David Spiegelhalter, Winton Professor for the Public Understanding of Risk at the University of Cambridge, said:
“According to data provided by the authors but not published in the paper, to suffer one extra alcohol-related health problem, around 1,600 people would need to drink two drinks totalling 20g (2.5 units) of alcohol a day for a year. This is equivalent to around 32 standard 70cl bottles of gin over a year, so a total of 50,000 bottles of gin among these 1,600 people is associated with one extra health problem. This indicates a very low level of harm in moderate drinkers, and suggests UK guidelines of an average of 16g a day (2 units) are very low-risk indeed.

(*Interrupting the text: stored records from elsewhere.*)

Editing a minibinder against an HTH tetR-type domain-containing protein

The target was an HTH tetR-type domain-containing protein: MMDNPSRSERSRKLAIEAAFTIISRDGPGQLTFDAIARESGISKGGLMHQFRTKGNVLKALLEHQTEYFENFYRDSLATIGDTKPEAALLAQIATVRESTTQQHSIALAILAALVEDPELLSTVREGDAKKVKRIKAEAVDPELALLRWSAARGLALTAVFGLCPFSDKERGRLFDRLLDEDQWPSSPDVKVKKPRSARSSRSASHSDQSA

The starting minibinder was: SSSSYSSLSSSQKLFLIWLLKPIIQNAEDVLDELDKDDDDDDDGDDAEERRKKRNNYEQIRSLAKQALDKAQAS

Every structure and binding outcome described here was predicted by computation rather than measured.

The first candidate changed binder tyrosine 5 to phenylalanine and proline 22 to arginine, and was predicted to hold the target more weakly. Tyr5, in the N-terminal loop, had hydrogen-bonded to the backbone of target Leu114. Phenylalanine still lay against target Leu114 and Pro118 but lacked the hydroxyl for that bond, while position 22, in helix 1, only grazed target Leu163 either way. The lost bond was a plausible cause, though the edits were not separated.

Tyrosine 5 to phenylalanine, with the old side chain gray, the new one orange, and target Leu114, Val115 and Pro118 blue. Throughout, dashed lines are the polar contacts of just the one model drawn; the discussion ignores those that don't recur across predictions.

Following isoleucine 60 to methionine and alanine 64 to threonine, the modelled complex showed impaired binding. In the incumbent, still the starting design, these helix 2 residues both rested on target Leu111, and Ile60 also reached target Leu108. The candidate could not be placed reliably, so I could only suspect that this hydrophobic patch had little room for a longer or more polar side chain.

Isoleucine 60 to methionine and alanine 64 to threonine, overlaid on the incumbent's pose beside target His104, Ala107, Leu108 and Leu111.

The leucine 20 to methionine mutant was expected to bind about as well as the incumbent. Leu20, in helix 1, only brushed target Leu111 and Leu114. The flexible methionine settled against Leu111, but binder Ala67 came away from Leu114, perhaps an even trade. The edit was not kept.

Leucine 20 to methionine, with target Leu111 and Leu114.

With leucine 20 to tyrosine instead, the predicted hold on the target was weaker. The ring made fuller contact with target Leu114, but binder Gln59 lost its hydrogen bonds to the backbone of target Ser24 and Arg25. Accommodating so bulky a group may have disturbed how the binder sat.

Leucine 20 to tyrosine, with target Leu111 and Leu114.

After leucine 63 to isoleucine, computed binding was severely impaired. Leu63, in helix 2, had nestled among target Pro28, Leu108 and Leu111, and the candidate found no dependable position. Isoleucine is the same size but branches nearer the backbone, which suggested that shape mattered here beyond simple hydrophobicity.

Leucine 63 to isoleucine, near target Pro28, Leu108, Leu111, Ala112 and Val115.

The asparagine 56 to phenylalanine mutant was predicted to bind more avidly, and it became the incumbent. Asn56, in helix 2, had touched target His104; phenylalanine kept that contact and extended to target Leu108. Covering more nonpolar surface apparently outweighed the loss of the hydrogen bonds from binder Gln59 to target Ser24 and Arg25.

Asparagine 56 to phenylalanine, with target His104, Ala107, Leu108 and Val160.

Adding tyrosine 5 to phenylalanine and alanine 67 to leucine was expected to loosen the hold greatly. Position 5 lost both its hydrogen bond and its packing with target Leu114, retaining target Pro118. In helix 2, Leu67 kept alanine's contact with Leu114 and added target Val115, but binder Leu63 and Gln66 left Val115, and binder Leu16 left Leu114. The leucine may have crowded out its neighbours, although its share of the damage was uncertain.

“Given the pleasure presumably associated with moderate drinking, claiming there is no ‘safe’ level does not seem an argument for abstention. There is no safe level of driving, but government do not recommend that people avoid driving. Come to think of it, there is no safe level of living, but nobody would recommend abstention.”

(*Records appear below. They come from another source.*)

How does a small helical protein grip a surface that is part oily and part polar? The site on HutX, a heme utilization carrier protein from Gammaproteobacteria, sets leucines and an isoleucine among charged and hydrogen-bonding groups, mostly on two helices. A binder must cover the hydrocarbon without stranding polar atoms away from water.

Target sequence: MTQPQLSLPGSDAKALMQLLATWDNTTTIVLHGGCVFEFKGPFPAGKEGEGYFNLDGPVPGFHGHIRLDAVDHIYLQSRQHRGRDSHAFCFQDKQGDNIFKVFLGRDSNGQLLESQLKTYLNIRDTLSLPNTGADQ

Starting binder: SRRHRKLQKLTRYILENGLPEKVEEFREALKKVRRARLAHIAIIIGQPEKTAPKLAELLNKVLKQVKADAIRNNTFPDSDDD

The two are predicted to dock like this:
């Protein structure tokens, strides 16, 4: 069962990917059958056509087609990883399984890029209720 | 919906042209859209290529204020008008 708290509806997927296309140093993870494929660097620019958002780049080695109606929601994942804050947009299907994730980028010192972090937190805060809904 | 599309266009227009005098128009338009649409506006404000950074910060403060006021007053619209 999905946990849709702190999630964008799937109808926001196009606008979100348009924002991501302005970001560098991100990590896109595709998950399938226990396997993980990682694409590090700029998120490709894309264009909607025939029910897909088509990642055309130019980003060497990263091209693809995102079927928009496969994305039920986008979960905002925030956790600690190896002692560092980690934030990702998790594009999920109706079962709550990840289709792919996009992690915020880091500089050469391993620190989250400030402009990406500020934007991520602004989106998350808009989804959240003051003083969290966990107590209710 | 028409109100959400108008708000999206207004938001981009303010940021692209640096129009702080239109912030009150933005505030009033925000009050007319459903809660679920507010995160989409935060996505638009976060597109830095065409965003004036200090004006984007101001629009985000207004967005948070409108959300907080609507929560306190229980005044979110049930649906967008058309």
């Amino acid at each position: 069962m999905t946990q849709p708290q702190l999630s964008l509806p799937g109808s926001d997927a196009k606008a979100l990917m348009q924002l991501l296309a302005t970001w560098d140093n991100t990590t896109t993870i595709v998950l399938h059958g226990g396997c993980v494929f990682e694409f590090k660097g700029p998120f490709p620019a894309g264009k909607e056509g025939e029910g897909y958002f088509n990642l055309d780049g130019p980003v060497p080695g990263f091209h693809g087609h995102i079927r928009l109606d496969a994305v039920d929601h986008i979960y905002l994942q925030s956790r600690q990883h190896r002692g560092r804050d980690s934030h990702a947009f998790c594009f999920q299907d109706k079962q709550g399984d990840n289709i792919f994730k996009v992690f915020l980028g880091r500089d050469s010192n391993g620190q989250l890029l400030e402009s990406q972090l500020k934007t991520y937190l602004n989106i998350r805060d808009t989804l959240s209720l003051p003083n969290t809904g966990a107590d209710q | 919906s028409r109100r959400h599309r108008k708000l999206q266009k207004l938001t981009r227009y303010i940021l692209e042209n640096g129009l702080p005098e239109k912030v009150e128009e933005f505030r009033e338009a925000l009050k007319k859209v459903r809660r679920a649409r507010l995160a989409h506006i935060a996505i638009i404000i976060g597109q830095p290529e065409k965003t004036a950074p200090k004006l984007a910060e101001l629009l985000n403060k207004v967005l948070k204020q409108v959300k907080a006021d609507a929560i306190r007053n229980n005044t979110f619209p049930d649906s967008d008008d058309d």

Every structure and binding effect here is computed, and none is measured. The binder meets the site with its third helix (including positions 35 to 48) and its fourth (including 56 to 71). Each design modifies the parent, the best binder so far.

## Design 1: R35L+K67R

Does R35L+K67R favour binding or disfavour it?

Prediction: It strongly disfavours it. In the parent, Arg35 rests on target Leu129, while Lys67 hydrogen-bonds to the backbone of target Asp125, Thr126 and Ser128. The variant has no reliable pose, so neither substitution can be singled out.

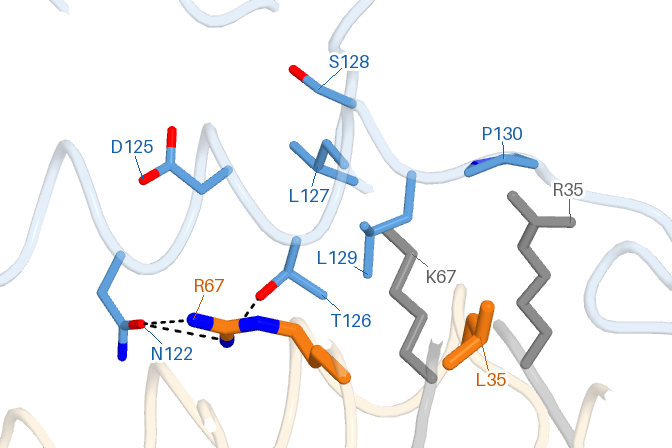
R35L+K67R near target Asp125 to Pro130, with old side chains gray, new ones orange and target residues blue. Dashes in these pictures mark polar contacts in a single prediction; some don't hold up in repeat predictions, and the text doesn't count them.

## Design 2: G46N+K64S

This same year another Lancet paper tried to tackle the problem:
Angela M Wood et al.: "Risk thresholds for alcohol consumption: combined analysis of individual-participant data for 599 912 current drinkers in 83 prospective studies", Volume 391, Issue 10129, p1513-1523, April 14, 2018
Low-risk limits recommended for alcohol consumption vary substantially across different national guidelines. To define thresholds associated with lowest risk for all-cause mortality and cardiovascular disease, we studied individual-participant data from 599 912 current drinkers without previous cardiovascular disease.

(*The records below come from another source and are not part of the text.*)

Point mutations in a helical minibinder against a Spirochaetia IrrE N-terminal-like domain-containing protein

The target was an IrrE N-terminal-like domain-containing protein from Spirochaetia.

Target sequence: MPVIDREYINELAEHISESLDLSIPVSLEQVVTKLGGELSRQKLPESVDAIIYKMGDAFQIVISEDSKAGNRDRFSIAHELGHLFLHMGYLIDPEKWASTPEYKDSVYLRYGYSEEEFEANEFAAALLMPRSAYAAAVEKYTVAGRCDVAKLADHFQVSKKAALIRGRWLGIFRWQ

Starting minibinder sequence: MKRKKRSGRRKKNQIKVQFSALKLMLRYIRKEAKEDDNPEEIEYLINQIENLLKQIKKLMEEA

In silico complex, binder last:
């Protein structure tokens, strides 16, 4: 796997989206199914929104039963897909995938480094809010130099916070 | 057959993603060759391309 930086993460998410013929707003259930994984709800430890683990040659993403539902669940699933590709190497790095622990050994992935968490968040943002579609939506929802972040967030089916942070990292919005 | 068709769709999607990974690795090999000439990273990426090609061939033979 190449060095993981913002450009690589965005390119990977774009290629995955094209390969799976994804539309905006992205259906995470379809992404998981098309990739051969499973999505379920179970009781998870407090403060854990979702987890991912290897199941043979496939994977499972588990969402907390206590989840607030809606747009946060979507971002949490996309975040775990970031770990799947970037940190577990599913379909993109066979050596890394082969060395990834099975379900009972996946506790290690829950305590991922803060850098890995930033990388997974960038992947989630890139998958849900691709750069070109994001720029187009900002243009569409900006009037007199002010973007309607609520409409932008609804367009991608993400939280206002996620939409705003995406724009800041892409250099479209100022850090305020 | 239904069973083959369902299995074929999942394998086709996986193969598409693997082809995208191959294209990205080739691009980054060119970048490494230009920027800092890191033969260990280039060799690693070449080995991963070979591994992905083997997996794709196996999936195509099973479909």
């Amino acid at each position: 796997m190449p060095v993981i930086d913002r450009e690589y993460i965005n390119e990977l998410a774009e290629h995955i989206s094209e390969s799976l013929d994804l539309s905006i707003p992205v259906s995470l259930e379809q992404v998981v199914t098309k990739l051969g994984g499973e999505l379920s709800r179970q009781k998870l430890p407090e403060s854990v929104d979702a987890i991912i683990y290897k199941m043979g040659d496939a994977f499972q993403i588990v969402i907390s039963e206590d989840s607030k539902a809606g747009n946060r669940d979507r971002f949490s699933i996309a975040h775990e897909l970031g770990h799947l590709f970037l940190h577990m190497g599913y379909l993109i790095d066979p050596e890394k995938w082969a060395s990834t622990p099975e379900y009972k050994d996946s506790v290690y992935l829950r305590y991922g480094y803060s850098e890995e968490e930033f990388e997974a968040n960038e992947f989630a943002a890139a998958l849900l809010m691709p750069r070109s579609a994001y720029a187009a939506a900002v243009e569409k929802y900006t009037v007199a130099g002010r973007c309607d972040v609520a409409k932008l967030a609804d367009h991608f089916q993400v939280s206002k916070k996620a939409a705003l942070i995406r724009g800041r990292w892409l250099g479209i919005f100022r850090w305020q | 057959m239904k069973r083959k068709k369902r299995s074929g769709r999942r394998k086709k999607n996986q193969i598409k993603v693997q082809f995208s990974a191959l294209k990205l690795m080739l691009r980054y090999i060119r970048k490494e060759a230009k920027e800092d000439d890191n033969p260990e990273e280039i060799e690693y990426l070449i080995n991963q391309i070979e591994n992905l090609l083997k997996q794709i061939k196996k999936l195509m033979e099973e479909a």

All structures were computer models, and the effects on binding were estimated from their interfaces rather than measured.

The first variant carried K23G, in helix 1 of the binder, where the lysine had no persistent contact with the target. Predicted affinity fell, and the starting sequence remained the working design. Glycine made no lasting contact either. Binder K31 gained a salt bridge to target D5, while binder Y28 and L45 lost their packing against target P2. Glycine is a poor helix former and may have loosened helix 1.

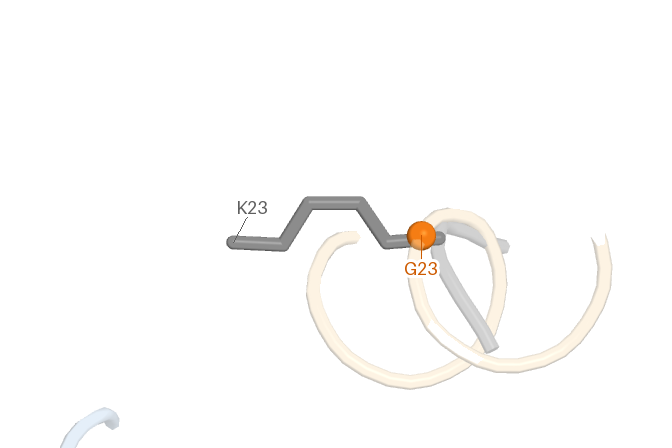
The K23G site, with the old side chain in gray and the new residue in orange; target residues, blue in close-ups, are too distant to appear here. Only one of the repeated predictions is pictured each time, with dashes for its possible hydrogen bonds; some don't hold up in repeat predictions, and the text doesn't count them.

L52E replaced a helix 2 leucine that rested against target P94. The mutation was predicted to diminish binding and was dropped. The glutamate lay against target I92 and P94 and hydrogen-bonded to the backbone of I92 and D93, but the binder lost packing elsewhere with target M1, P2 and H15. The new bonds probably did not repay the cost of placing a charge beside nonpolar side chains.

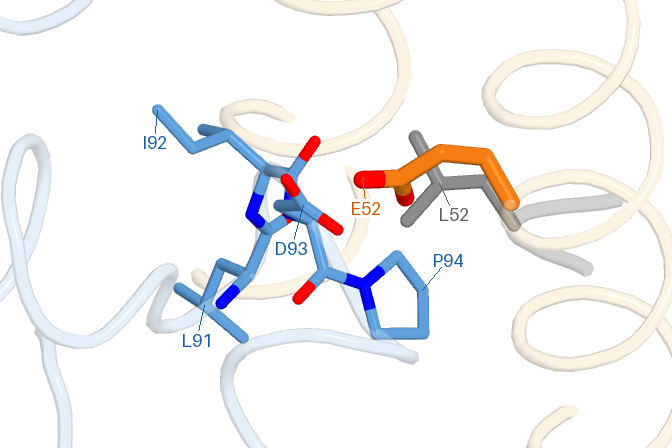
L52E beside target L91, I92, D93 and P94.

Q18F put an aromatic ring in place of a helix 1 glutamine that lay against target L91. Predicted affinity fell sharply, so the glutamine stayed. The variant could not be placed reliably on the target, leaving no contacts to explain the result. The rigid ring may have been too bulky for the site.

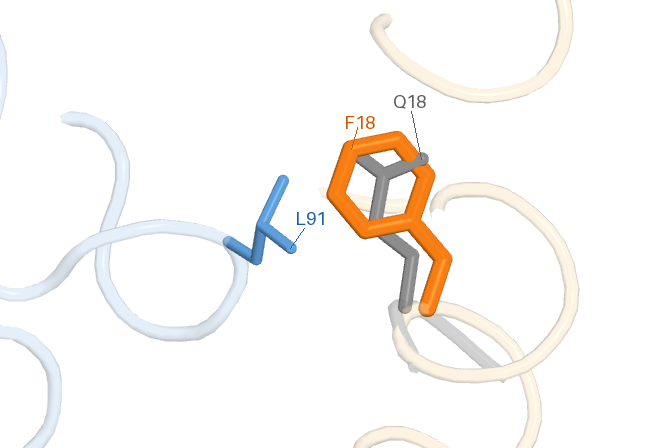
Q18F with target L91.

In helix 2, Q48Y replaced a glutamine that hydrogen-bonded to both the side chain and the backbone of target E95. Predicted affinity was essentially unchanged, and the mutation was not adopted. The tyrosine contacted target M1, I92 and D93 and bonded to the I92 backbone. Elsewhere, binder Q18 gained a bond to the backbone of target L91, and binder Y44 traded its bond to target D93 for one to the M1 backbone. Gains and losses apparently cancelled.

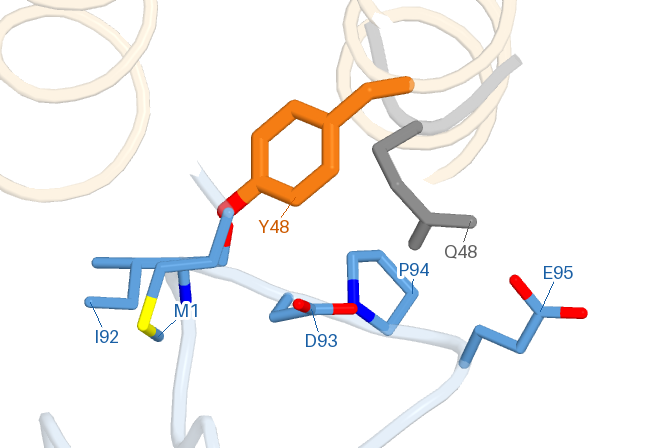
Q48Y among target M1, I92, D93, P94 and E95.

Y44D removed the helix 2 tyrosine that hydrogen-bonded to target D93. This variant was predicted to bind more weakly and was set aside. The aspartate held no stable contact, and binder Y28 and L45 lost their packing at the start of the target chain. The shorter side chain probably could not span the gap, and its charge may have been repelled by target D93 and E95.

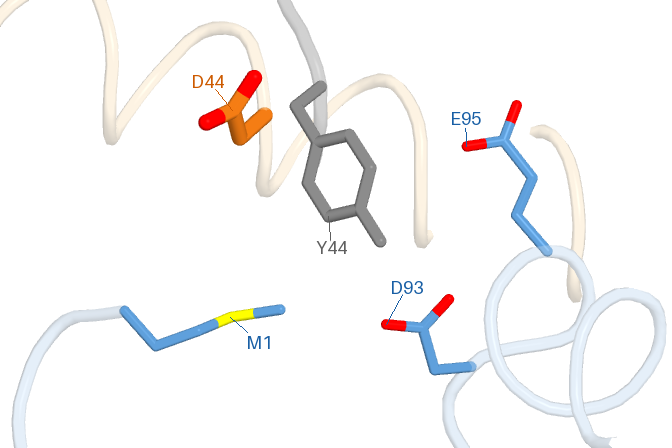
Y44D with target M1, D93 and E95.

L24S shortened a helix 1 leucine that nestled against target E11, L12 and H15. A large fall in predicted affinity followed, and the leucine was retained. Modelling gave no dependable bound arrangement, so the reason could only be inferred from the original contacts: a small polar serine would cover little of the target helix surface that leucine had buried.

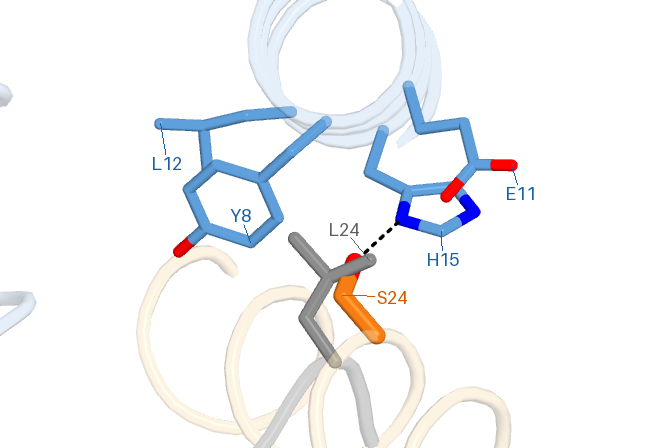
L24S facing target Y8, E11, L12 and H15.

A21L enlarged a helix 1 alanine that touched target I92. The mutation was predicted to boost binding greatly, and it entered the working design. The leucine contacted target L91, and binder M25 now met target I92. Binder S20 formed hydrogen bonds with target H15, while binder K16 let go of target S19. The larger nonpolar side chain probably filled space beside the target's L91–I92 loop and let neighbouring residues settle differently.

In current drinkers of alcohol in high-income countries, the threshold for lowest risk of all-cause mortality was about 100 g/week. For cardiovascular disease subtypes other than myocardial infarction, there were no clear risk thresholds below which lower alcohol consumption stopped being associated with lower disease risk. These data support limits for alcohol consumption that are lower than those recommended in most current guidelines.
Again, a call "to lower guidelines". Despite the result that for some outcomes the lowest risk was not "zero drinks" but that the relative risk increases, clearly, if you go below 100g of pure alcohol a week!
From the supplementary material: (click to enlarge)
Do these numbers really suggest that not drinking alcohol – either never or even worse to quit drining – is to be seen as a potential risk factor? The huge difference between never-drinkers and ex-drinkers might spoil that party a bit. An equally plausible explanation for that is that dislike for alcohol might be a sign for already frail or future health problems.
Summary
The vast majority of findings show that moderate drinking (definitions of that may vary as much as does individual tolerance) carries a low risk and that there is an ultimately unexplained correlation between drinking a bit and slightly longer life expectancy. The French Paradox keeps on giving.